(Dataset entries)
■ ■ ■ ■ ■ ■ ■
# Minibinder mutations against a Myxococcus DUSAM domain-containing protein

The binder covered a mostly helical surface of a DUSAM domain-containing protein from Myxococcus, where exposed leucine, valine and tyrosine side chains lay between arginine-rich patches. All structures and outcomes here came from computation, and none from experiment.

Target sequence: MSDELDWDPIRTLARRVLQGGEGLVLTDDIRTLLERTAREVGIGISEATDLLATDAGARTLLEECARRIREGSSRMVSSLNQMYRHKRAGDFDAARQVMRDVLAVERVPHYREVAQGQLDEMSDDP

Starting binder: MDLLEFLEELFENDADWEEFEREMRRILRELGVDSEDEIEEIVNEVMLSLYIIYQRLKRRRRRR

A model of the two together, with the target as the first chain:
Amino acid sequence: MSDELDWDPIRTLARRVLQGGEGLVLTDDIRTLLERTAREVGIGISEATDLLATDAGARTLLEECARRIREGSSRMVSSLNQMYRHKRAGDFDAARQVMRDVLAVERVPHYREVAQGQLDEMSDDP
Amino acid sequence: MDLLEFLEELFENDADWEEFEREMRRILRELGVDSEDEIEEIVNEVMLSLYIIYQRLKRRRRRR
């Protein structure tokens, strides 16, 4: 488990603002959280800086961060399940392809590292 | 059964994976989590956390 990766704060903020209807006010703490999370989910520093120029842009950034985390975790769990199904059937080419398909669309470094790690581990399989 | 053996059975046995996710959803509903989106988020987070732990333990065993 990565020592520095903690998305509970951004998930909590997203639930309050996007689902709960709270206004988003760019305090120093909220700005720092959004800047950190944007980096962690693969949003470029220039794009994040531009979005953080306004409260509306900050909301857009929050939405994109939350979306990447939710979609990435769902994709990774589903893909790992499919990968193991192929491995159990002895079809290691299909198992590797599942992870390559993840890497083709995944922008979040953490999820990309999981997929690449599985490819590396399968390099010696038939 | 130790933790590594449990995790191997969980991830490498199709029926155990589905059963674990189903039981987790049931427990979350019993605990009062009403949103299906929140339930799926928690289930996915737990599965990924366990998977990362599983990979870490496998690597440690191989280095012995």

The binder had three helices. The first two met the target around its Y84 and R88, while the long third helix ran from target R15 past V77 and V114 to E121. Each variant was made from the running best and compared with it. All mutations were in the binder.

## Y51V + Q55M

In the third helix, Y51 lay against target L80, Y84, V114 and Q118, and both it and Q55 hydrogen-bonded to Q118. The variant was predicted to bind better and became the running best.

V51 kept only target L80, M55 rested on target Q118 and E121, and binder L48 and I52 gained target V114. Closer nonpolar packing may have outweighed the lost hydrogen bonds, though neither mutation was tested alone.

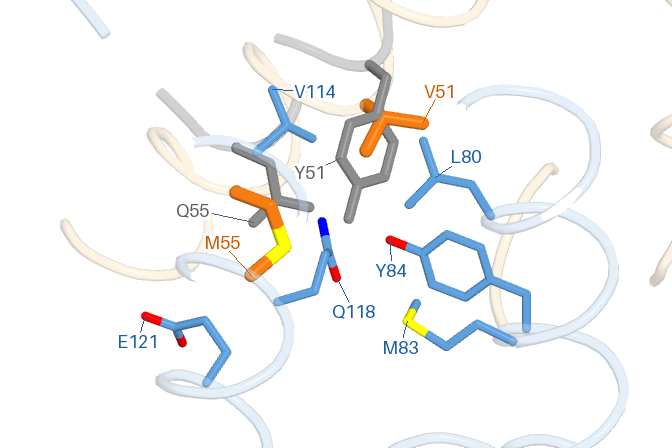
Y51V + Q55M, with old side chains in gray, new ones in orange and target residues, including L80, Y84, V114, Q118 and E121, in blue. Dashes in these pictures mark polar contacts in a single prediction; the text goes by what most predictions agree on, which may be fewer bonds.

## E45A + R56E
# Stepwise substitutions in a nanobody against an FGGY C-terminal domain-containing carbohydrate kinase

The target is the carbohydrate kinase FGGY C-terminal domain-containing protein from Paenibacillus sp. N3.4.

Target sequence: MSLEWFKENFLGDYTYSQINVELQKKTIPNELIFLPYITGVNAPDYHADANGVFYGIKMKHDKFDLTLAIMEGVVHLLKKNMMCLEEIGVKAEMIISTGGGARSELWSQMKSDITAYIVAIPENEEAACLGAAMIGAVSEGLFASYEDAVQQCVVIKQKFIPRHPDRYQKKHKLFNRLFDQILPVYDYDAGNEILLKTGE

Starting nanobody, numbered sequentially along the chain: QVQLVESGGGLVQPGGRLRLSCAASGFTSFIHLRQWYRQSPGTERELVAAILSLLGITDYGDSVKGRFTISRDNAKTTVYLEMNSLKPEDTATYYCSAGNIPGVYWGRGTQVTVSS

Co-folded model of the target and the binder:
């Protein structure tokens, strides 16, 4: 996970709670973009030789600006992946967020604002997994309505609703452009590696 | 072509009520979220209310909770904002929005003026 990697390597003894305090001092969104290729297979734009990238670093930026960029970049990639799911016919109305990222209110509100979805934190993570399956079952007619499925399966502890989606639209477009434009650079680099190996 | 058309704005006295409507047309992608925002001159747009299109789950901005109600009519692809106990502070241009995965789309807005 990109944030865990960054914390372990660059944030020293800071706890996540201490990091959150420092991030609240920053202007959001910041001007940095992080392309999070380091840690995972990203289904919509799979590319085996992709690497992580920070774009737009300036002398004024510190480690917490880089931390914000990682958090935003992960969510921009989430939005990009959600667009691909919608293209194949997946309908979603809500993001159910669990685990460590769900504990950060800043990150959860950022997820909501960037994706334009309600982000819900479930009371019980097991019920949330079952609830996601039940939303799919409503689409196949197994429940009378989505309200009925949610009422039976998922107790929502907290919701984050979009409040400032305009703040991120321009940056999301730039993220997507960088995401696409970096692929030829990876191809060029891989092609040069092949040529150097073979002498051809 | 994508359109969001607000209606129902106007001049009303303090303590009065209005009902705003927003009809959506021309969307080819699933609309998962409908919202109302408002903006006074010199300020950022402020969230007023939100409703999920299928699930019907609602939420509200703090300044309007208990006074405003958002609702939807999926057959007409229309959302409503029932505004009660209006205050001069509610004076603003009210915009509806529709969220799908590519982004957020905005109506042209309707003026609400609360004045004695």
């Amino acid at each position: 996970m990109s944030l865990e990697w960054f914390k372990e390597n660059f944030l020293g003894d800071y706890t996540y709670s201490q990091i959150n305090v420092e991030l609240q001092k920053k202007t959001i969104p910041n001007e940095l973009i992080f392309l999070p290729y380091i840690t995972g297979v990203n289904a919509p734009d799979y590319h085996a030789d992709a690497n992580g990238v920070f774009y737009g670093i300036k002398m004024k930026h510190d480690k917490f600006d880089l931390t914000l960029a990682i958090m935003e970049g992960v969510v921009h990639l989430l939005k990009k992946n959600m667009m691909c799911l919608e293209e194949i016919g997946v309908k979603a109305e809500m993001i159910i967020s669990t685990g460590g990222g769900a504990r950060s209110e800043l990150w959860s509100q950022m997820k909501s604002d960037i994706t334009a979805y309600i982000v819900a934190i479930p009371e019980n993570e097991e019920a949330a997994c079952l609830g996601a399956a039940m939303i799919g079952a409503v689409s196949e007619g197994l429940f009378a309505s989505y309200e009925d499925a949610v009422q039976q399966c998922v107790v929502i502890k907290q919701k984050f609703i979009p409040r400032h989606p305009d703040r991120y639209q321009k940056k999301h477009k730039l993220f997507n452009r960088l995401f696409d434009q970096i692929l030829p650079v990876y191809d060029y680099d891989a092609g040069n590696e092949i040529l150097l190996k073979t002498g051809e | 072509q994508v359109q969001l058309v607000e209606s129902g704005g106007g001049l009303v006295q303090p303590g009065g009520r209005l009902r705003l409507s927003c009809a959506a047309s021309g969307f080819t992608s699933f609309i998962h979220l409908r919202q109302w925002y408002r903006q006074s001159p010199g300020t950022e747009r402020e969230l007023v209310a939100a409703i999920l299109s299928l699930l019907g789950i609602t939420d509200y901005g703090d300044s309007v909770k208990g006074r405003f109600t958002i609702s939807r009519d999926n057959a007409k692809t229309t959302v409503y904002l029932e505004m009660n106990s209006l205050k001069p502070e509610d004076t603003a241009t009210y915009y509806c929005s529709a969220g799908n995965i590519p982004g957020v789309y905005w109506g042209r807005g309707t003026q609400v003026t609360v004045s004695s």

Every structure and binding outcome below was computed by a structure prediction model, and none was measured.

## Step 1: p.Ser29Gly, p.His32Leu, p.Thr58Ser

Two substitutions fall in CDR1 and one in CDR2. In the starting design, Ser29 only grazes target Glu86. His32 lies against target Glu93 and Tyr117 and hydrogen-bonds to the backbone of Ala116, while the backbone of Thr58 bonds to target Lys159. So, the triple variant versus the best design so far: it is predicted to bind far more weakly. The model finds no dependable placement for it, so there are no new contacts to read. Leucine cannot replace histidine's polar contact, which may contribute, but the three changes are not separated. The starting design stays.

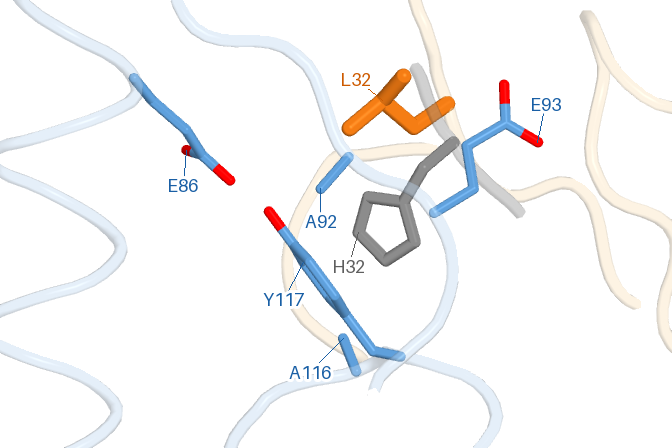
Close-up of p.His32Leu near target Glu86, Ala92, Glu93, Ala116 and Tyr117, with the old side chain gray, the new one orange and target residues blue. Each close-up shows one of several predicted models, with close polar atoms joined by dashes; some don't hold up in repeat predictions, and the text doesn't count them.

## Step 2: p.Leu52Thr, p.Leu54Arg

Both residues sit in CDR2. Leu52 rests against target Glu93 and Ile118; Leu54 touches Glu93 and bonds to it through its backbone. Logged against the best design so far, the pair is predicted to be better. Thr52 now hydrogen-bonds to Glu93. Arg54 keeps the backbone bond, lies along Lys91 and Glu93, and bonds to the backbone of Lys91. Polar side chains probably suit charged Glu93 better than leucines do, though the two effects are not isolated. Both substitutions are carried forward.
■ ■ ■ ■ ■ ■ ■
Work to complete ->
Where a picture appears in the records above, omit it, and transcribe exactly the stretch of lines from the one with "In the third" through the one with "## E45A + R56E".

Task response ->
In the third helix, Y51 lay against target L80, Y84, V114 and Q118, and both it and Q55 hydrogen-bonded to Q118. The variant was predicted to bind better and became the running best.

V51 kept only target L80, M55 rested on target Q118 and E121, and binder L48 and I52 gained target V114. Closer nonpolar packing may have outweighed the lost hydrogen bonds, though neither mutation was tested alone.

Y51V + Q55M, with old side chains in gray, new ones in orange and target residues, including L80, Y84, V114, Q118 and E121, in blue. Dashes in these pictures mark polar contacts in a single prediction; the text goes by what most predictions agree on, which may be fewer bonds.

## E45A + R56E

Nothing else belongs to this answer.